Revoici donc ceux que j’appelais alors les « modernes » : les tutélaires Burroughs, Cummings, Khlebnikov, Maïakovski, Gertrude Stein ; et quelques vivants remarquables : Lucette Finas, Hubert Lucot, Claude Minière, Valère Novarina, Marcelin Pleynet, Jean-Pierre Verheggen.
Et revoici les « grandes irrégularités de langage », le style comme « anamorphose », la « violangue », le « babil des classes dangereuses », le « jeu de la voix hors des mots », les « glossolalies », le « zaoum », le « cut up », etc.
Vieilles lunes ? Peut-être. Au clair desquelles il ne semble pas qu’on lise encore beaucoup. Qu’on écrive, encore moins. Formidables clartés, pourtant. Elles n’ont pas fini de solliciter ceux pour qui la littérature n’est pas que fable distrayante, confession en style académique, sociologie romancée ou supplément « poétique » à la rudesse des vies. Mais une expérience qui touche au fond de ce qui nous parle et nous assujettit. Et qui n’a d’intérêt que si ses voix excentriques traversent les représentations couramment admises pour composer de nouveaux accords avec le désir des hommes, leur angoisse, leur sensation d’un monde vivant.

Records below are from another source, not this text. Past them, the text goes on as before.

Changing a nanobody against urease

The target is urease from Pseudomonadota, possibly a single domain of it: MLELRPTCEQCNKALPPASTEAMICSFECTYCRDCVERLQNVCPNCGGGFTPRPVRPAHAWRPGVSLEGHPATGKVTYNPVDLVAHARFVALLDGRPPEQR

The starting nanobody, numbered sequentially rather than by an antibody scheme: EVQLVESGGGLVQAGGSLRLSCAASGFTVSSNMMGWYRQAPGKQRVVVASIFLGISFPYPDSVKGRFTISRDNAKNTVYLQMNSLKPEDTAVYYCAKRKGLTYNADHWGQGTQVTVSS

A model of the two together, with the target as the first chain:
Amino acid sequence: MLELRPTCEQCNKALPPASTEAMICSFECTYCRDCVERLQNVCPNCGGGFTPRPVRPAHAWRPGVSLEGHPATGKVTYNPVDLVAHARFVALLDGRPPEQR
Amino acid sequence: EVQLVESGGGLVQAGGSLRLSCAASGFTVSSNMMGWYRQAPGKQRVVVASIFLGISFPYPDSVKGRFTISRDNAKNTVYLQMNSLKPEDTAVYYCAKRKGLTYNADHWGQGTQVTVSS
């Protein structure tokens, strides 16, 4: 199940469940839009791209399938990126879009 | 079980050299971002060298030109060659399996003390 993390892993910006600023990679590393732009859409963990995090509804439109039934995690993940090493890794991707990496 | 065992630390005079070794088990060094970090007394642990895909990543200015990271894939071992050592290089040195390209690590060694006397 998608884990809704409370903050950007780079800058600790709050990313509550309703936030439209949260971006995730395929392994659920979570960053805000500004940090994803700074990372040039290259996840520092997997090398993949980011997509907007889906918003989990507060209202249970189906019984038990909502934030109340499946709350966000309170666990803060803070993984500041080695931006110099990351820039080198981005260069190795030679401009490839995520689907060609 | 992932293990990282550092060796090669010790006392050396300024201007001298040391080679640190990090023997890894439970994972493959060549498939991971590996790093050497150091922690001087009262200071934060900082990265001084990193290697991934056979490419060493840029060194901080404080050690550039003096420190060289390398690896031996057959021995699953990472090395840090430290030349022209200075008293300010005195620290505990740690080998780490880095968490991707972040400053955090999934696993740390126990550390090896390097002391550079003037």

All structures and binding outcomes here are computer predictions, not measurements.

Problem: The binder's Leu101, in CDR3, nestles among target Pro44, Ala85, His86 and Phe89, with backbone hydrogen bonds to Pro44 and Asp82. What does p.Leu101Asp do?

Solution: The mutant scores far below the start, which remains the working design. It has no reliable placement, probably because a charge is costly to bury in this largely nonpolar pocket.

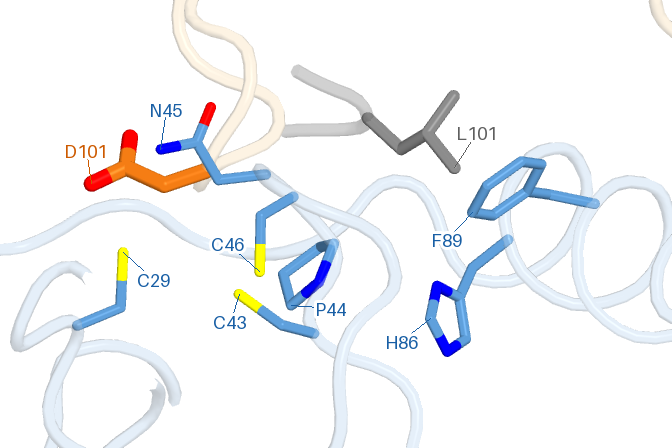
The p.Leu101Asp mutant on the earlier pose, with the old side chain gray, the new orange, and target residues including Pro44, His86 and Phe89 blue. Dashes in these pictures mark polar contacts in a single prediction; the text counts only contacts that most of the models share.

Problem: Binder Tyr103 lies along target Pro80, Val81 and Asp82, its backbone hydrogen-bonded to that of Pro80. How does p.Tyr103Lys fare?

Chacun de nous l’éprouve tous les jours : l’outillage verbal dont nous disposons pour communiquer (savoirs pragmatiques, idéologie, morale, etc.) est inadéquat aux façons sensorielles singulières dont le monde nous affecte. Ne pouvoir vivre sans représenter notre vie mais ne trouver dans aucun discours constitué l’exacte résonance de l’expérience que nous faisons du « réel » de cette vie : voilà la contradiction qui nous écartèle. Le besoin de littérature naît de cette épreuve. Le but que la littérature poursuit est d’en traiter la cruauté en refusant le donné nommé pour former en langue quelque chose qui à la fois désigne l’inadéquation, à la fois la résorbe dans l’utopie d’une possible représentation – une représentation stricto sensu inouïe : à même de faire défaillir toutes les représentations déjà stabilisées.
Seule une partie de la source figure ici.